Despite the commonly held belief that aggregate data display short-run comovement, there has been little discussion about the econometric consequences of this feature of the data. We use exhaustive Monte-Carlo simulations to investigate the importance of restrictions implied by common-cyclical features for estimates and forecasts based on vector autoregressive models. First, we show that the “best” empirical model developed without common cycle restrictions need not nest the “best” model developed with those restrictions. This is due to possible differences in the lag-lengths chosen by model selection criteria for the two alternative models. Second, we show that the costs of ignoring common cyclical features in vector autoregressive modelling can be high, both in terms of forecast accuracy and efficient estimation of variance decomposition coefficients. Third, we find that the Hannan–Quinn criterion performs best among model selection criteria in simultaneously selecting the lag-length and rank of vector autoregressions.

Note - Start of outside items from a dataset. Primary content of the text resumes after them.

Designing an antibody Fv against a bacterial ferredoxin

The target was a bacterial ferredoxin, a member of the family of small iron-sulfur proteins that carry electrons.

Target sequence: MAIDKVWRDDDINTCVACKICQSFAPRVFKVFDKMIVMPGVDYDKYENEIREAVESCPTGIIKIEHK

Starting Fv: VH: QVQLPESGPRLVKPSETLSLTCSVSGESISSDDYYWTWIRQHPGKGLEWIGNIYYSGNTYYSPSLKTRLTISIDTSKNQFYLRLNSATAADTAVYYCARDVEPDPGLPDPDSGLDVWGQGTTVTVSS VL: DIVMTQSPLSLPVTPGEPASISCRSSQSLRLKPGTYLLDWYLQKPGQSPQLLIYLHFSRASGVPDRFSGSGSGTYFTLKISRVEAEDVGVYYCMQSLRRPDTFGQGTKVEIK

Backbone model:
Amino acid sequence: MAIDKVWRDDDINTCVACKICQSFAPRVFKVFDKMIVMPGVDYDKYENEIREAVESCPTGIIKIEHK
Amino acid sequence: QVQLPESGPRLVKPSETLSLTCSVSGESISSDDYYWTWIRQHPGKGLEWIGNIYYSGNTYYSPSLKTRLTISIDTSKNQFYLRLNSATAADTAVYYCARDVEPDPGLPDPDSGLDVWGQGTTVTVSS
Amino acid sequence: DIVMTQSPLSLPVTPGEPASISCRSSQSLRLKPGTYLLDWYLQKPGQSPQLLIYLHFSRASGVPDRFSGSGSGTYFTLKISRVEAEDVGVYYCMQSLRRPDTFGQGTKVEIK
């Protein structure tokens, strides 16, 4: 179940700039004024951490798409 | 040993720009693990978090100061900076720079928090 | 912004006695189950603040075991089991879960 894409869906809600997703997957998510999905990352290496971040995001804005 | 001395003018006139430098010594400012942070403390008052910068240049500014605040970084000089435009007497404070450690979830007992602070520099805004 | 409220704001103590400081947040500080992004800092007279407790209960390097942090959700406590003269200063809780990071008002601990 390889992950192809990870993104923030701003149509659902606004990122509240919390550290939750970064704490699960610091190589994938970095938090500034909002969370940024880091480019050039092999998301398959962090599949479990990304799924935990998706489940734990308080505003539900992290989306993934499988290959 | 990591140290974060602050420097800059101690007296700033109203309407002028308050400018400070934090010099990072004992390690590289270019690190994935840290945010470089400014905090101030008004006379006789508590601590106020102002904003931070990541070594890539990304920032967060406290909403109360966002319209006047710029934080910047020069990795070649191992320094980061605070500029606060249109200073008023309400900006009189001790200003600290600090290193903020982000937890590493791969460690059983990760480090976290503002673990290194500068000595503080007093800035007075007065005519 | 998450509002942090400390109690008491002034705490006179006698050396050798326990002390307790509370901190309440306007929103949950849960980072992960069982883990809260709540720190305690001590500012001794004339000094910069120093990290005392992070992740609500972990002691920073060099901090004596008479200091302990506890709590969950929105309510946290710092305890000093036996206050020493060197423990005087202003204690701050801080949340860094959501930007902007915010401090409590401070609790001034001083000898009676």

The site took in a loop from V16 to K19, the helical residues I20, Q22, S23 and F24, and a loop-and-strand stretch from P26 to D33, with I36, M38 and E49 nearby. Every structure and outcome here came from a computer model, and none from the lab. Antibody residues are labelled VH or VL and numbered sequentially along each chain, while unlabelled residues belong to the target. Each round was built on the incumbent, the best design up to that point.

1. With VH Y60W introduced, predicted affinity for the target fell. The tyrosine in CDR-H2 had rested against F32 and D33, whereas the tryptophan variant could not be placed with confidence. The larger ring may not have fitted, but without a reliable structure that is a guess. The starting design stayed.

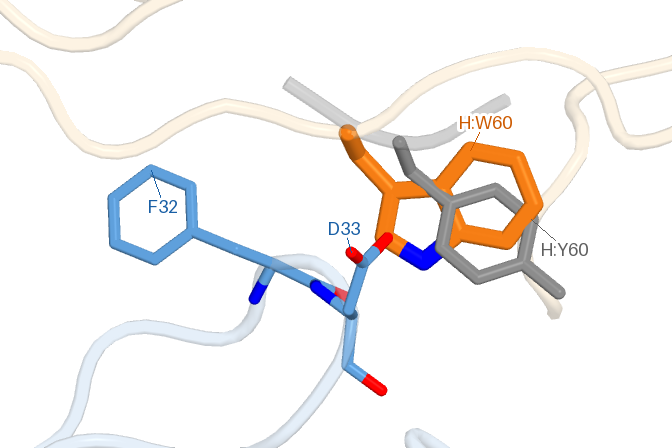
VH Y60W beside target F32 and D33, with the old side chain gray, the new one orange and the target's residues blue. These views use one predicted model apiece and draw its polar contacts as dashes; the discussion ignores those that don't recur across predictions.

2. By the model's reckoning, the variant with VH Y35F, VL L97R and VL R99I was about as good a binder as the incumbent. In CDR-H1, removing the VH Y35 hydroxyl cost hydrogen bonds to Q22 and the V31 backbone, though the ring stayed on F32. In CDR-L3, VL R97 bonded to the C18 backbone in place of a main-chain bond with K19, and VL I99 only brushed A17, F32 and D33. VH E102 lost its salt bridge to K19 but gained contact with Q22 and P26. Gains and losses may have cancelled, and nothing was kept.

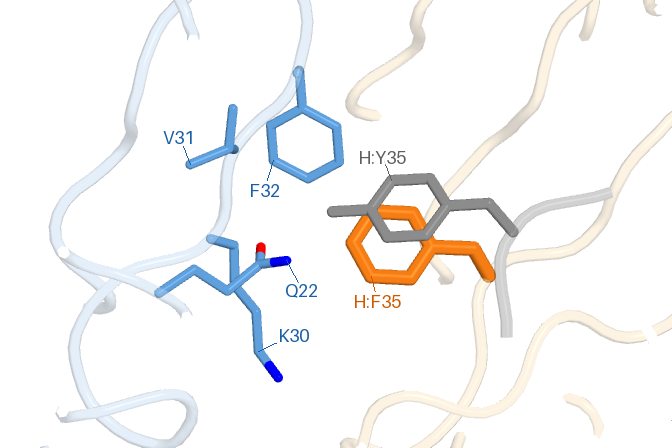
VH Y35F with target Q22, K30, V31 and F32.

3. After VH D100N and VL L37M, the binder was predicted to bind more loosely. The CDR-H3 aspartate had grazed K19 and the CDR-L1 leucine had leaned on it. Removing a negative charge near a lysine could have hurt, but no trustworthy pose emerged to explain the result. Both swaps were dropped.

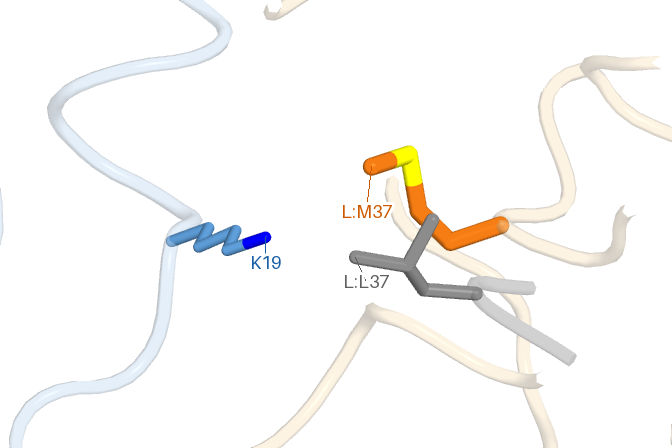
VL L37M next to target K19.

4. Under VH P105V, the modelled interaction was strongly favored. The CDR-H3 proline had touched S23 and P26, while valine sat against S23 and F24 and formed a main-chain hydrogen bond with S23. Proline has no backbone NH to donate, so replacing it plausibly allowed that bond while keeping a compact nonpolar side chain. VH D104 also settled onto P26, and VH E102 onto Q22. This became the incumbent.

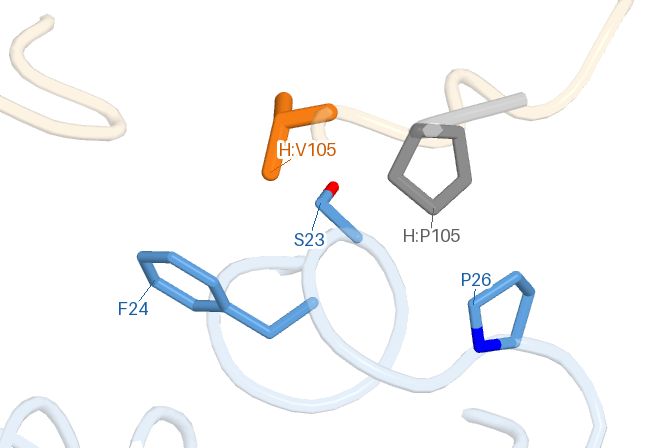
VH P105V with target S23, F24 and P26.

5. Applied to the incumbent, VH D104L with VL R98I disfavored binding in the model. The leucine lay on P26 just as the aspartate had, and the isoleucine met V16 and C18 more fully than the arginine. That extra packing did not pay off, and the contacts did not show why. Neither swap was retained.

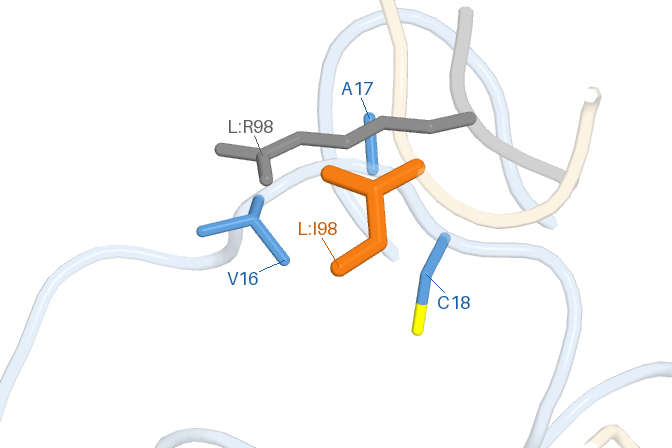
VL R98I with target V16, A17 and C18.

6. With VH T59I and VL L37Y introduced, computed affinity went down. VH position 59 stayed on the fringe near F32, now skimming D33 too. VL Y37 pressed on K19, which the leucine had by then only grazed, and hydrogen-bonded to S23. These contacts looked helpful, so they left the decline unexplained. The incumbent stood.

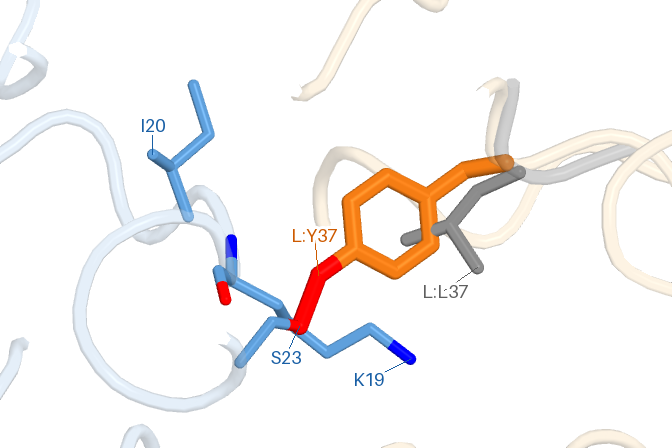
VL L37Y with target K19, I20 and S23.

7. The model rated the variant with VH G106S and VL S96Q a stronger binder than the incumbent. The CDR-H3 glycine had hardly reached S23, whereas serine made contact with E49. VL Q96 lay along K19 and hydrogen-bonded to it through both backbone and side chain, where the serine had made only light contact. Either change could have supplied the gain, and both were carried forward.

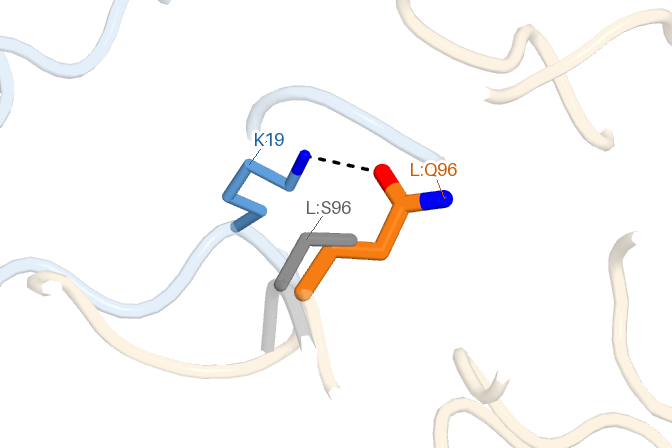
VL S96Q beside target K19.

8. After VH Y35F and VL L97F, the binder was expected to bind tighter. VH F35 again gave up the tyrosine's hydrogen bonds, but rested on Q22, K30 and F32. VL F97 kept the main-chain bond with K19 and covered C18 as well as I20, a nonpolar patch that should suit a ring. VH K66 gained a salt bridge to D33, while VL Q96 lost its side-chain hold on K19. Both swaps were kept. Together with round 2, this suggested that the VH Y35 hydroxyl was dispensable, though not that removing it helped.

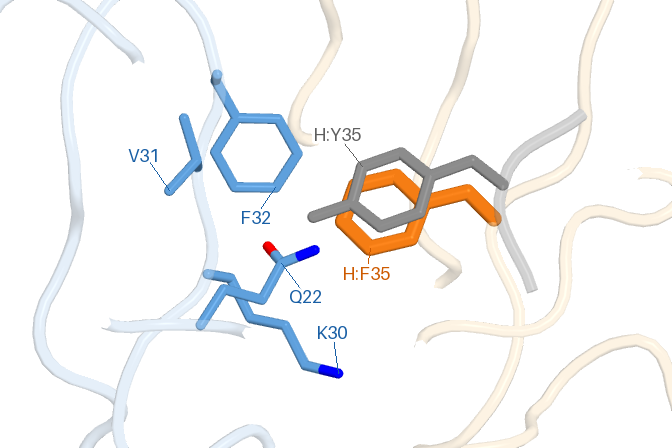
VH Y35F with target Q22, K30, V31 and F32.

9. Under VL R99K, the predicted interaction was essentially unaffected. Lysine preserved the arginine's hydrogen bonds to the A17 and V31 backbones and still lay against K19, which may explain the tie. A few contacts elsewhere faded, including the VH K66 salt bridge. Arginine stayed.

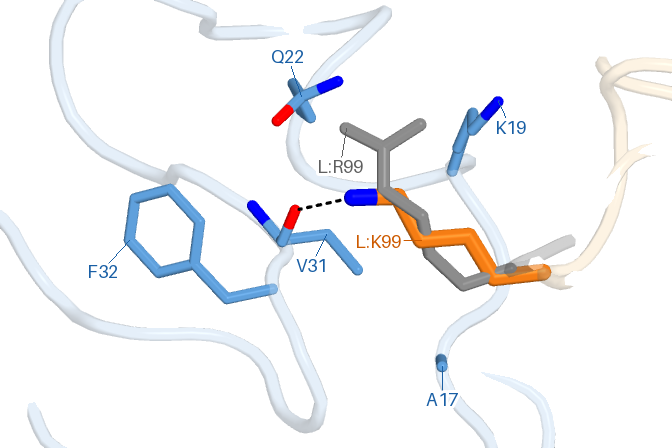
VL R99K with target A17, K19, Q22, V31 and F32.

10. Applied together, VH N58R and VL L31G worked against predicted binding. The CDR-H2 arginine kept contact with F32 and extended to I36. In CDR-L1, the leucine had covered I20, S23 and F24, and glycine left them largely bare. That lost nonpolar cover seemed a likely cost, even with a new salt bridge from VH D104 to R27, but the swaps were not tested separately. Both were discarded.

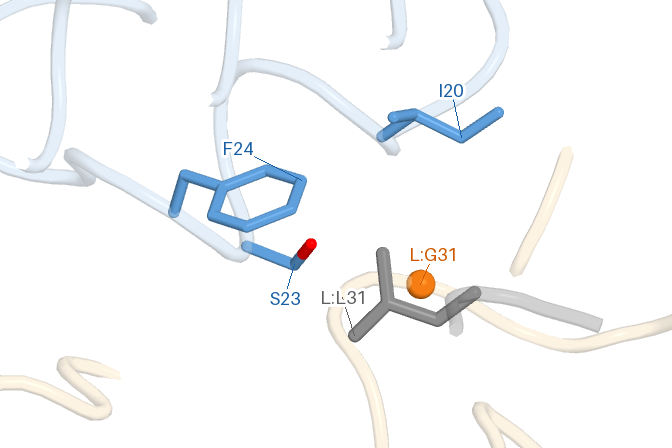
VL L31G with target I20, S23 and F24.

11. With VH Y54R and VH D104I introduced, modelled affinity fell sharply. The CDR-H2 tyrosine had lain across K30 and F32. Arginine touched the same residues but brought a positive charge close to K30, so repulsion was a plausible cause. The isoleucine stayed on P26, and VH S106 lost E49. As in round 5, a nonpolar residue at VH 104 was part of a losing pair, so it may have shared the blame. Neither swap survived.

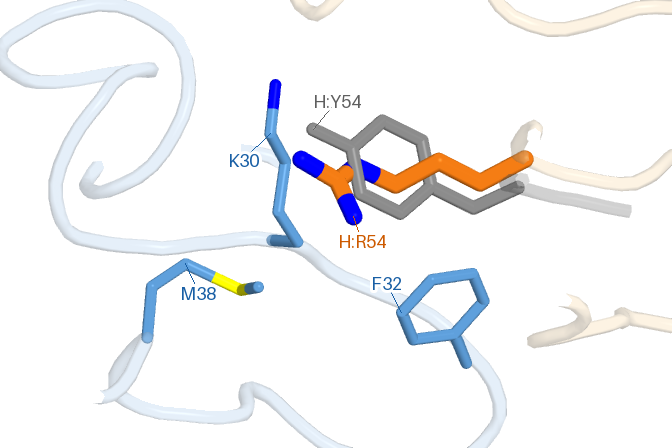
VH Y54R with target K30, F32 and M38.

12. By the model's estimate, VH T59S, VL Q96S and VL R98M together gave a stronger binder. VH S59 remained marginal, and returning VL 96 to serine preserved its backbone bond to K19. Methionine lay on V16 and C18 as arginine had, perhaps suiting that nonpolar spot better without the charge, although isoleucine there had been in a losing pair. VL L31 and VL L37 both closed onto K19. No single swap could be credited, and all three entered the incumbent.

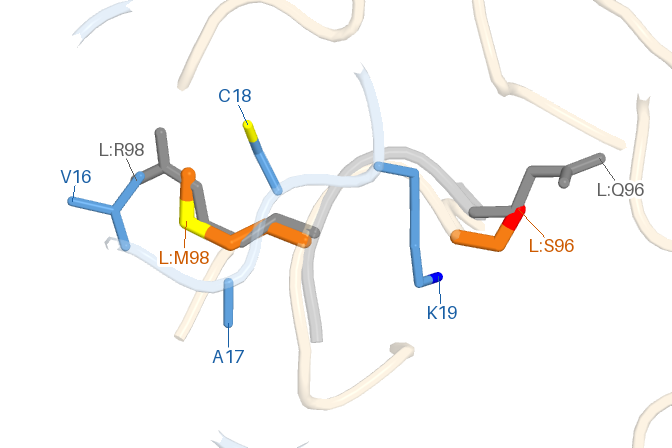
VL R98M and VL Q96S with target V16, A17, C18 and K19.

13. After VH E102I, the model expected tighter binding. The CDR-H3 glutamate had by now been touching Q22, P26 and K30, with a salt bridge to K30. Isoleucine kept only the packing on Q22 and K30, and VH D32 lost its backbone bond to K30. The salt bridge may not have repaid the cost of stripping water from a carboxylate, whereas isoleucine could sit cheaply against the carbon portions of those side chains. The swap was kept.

Common cycles and the importance of transitory shocks to macroeconomic aggregates (with Farshid Vahid).

Journal of Monetary Economics, vol. 47, pp. 449-475, 2001.


Abstract

Although there has been substantial research using long-run co-movement (cointegration) restrictions in the empirical macroeconomics literature, little or no work has been done investigating the existence of short-run co-movement (common cycles) restrictions and discussing their implications. In this paper we first investigate the existence of common cycles in a aggregate data set comprising per-capita output, consumption, and investment. Later we discuss their usefulness in measuring the relative importance of transitory shocks. We show that, taking into account common-cycle restrictions, transitory shocks are more important than previously thought at business-cycle horizons. The central argument relies on efficiency gains from imposing these short-run restrictions on the estimation of the dynamic model. Finally, we discuss how the evidence here and elsewhere can be interpreted to support the view that nominal shocks may be important in the short run.


Public Debt Sustainability and Endogenous Seigniorage in Brazil: Time Series Evidence from 1947-92 (with Luiz Renato Lima).

Journal of Development Economics, vol. 62, pp. 131-147, 2000.


Abstract

In this paper, we investigate three central issues in public finance. First, was the path of public debt sustainable during 1947–1992? Second, how has the government balanced the budget after shocks to either revenues or expenditures were observed? Third, are expenditures exogenous? The results show that (i) debt is sustainable in econometric tests, with the budget being balanced almost entirely through changes in taxes, regardless of the cause of the initial imbalance. Expenditures are weakly exogenous; (ii) the behavior of a “rational” Brazilian consumer may be consistent with Ricardian Equivalence; (iii) seigniorage revenues are critical in restoring intertemporal budget equilibrium.


Estimating Common Sectoral Cycles (with Robert F. Engle).

Journal of Monetary Economics, vol. 35, pp. 83-113, 1995.


Abstract

We investigate in this paper the degree of short-run and long-run comovement in U.S. sectoral output data by estimating sectoral trends and cycles. A theoretical model based on Long and Plosser (1983) is used to derive a reduced form for sectoral outputs from first principles. Cointegration and common-cycle tests are performed; sectoral output data seem to share a relatively high number of common trends and a relatively low number of common cycles. A special trend-cycle decomposition of the data set is performed, and the results indicate a very similar cyclical behavior across sectors and very different behavior for trends. In a variance decomposition analysis, prominent sectors such as Manufacturing and Wholesale/Retail Trade exhibit relatively important transitory shocks.